Innsbruck. Nachdem der Europäische Gerichtshof (EuGH) Ende Juli das sektorale Fahrverbot im Inntal per Einstweiliger Verfügung untersagt hatte, beriet die Tiroler Landesregierung in einer Krisensitzung über Ersatzmaßnahmen. Voraussichtlich wird bereits im September ein totales Fahrverbot für Lkw der Emissionsklassen Euro 0 und Euro 1 auf der Inntalautobahn (A 12) in Kraft treten. Euro-2-Lkw könnten angehalten werden, sobald die Schadstoffbelastung im Inntal bestimmte Grenzwerte überschreitet.
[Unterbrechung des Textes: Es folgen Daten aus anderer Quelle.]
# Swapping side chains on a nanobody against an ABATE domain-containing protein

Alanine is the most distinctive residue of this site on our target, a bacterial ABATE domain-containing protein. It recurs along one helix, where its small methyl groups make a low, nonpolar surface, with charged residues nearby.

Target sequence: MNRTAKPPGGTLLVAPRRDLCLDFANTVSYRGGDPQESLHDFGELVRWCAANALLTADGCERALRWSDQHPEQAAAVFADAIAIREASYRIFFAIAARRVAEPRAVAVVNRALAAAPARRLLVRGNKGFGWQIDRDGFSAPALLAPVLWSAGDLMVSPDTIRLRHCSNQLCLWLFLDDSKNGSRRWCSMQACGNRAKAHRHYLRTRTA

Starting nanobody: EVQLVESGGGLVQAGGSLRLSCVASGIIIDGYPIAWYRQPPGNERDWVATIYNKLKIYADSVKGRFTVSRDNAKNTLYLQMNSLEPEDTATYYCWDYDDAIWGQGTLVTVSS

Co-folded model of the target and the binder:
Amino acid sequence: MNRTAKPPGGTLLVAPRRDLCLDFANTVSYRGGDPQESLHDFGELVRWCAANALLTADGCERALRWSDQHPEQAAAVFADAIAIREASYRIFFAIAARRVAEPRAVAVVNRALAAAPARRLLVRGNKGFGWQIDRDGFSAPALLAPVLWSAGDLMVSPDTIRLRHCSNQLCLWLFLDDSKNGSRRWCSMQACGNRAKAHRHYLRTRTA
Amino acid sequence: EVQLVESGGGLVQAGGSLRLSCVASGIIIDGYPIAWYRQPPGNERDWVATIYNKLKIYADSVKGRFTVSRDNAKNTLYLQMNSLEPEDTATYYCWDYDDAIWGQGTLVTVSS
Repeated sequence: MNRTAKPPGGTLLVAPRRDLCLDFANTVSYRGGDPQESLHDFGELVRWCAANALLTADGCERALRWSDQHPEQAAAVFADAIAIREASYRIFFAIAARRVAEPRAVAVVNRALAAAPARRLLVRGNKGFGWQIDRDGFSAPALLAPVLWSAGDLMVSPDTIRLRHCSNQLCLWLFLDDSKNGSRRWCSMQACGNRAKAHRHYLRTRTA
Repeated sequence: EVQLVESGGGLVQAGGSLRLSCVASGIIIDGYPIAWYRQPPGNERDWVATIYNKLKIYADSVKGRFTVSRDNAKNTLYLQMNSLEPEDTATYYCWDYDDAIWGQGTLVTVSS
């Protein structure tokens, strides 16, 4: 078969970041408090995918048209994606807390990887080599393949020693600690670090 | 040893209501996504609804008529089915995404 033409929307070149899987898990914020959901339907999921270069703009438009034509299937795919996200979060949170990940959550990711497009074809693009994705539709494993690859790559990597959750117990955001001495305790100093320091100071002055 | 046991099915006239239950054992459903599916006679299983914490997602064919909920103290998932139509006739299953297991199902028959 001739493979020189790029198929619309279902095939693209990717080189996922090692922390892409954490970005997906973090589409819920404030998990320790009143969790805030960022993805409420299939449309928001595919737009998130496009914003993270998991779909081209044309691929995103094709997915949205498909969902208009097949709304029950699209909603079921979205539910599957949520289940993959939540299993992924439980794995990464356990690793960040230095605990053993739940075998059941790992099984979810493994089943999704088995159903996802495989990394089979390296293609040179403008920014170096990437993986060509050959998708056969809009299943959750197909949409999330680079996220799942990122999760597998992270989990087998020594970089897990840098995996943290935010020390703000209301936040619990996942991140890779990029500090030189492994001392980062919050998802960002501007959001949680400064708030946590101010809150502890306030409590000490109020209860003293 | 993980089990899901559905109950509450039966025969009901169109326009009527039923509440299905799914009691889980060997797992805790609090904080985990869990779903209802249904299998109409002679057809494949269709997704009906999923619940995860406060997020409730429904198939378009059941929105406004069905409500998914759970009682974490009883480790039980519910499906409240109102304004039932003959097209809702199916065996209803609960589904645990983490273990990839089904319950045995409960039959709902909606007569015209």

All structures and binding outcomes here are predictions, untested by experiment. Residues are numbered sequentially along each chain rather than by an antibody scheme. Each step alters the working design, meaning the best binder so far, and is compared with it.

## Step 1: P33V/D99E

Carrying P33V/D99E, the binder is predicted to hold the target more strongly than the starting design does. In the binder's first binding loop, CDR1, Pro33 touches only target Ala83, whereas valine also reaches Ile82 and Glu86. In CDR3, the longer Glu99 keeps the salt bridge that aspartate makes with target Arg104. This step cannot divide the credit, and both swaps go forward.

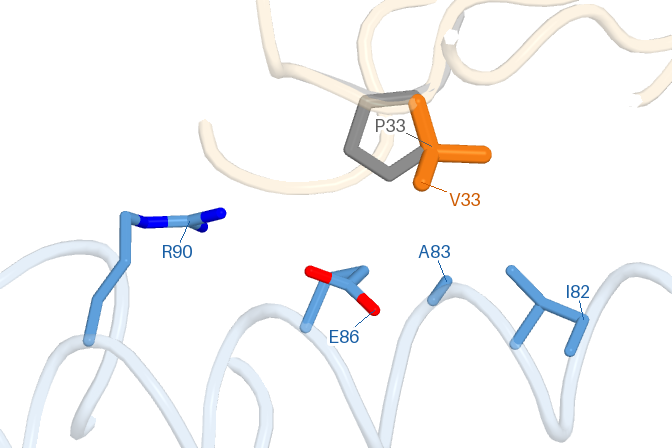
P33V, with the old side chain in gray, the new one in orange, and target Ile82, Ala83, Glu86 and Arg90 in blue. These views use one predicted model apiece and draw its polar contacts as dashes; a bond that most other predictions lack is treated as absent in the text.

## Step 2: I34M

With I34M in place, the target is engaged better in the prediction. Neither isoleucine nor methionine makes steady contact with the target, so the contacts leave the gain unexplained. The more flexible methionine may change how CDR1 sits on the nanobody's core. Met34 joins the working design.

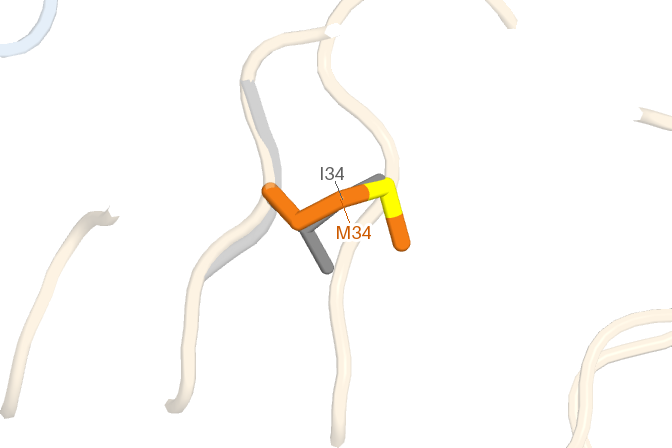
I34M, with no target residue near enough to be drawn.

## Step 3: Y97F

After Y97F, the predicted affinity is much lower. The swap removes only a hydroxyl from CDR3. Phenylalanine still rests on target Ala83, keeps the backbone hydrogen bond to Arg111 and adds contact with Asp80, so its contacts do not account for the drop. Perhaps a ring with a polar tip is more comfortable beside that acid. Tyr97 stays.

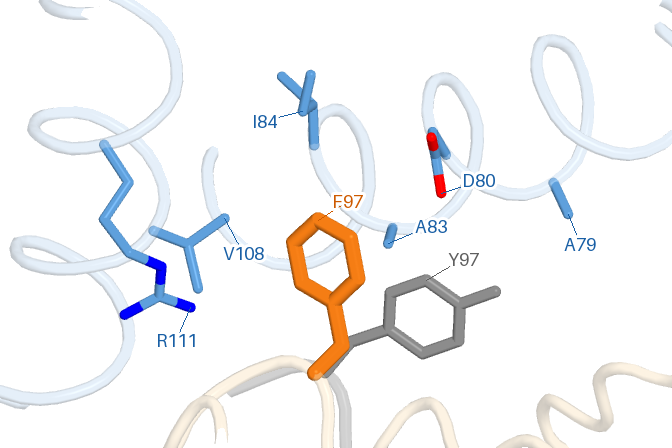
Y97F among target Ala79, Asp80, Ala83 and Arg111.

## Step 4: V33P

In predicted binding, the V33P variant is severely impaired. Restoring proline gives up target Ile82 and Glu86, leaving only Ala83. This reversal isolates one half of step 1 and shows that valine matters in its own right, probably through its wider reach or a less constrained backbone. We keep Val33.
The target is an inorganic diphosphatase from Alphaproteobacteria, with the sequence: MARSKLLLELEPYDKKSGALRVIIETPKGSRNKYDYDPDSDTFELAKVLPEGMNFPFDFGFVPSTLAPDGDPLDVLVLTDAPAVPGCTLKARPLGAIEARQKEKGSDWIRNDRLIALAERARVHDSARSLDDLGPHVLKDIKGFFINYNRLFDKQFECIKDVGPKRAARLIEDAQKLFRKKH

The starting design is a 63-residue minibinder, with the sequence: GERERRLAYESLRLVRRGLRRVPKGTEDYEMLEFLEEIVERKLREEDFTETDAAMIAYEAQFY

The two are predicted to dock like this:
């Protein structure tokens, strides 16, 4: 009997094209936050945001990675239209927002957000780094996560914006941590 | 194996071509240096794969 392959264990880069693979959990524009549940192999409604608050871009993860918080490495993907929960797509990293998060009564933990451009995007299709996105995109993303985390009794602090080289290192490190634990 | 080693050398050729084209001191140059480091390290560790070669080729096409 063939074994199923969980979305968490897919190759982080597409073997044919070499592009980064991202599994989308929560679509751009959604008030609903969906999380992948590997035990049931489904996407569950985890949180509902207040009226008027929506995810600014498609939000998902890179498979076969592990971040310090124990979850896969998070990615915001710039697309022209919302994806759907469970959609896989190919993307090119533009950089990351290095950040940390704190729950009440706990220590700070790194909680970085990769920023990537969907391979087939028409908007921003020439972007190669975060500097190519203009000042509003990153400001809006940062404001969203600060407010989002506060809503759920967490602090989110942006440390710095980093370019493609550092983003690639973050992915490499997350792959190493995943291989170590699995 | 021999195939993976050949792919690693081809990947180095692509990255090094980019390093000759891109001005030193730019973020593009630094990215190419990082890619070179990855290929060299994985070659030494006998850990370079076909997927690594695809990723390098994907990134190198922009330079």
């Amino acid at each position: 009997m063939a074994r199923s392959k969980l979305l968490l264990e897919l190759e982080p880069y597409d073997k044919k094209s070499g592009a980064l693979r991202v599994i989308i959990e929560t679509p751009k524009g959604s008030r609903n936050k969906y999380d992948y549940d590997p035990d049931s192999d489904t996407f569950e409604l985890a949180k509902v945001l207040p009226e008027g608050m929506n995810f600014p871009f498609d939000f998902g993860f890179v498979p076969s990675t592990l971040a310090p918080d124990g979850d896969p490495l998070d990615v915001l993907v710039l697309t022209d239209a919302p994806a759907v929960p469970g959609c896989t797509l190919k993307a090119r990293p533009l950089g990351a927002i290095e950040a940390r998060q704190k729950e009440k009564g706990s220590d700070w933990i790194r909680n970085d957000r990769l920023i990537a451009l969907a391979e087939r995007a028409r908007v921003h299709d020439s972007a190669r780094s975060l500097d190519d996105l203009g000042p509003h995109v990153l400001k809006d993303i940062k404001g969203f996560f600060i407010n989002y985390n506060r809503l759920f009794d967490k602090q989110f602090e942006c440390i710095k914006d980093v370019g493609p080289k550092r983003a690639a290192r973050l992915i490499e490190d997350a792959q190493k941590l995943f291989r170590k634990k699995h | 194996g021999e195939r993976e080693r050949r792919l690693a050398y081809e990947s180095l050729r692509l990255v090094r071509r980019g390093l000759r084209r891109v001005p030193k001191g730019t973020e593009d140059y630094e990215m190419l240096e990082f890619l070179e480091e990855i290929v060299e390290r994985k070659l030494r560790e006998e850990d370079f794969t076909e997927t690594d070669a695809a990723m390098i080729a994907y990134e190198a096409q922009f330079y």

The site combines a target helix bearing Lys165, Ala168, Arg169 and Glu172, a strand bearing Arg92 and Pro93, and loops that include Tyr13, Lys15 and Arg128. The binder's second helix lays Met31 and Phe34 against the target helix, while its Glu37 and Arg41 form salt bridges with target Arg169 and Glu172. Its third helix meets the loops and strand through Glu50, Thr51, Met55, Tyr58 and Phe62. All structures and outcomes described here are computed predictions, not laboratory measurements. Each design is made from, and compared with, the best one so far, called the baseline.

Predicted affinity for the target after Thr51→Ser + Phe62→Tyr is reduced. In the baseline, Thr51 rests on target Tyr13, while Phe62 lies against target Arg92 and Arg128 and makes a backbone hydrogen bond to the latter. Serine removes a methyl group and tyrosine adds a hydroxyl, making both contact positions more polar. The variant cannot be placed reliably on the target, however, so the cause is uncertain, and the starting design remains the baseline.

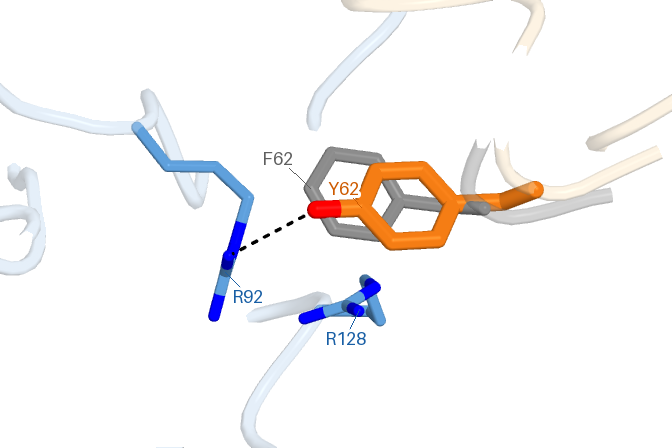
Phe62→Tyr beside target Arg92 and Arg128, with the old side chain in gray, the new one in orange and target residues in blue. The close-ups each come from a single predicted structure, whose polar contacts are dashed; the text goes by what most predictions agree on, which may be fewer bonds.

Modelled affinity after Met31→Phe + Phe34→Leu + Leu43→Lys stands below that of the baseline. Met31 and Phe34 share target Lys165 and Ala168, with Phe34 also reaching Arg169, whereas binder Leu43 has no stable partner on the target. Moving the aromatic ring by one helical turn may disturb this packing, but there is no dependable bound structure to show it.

Damit greife Tirol, so Landeshauptmann Herwig van Staa, einen entsprechenden Vorschlag der EU-Kommission auf. Die Auswirkungen der geplanten Beschränkungen werden sich allerdings deutlich von jenen des sektoralen Fahrverbots unterscheiden. Nur drei Prozent der Transitfahrzeuge entfallen auf die Euroklassen 0 und 1. Das zeitweilige Verbot von Fahrten mit Euro-2-Lkw würde vor allem den Tiroler Nahverkehr treffen. Die lokalen Transportunternehmer laufen daher auch Sturm gegen die vorgesehene Maßnahme. Nach jüngsten Erhebungen passieren im Tagesdurchschnitt rund 6.700 Lkw die Inntalautobahn. Das Aufkommen hat in den vergangenen sechs Jahren um rund 35 Prozent zugenommen. (vr/rv)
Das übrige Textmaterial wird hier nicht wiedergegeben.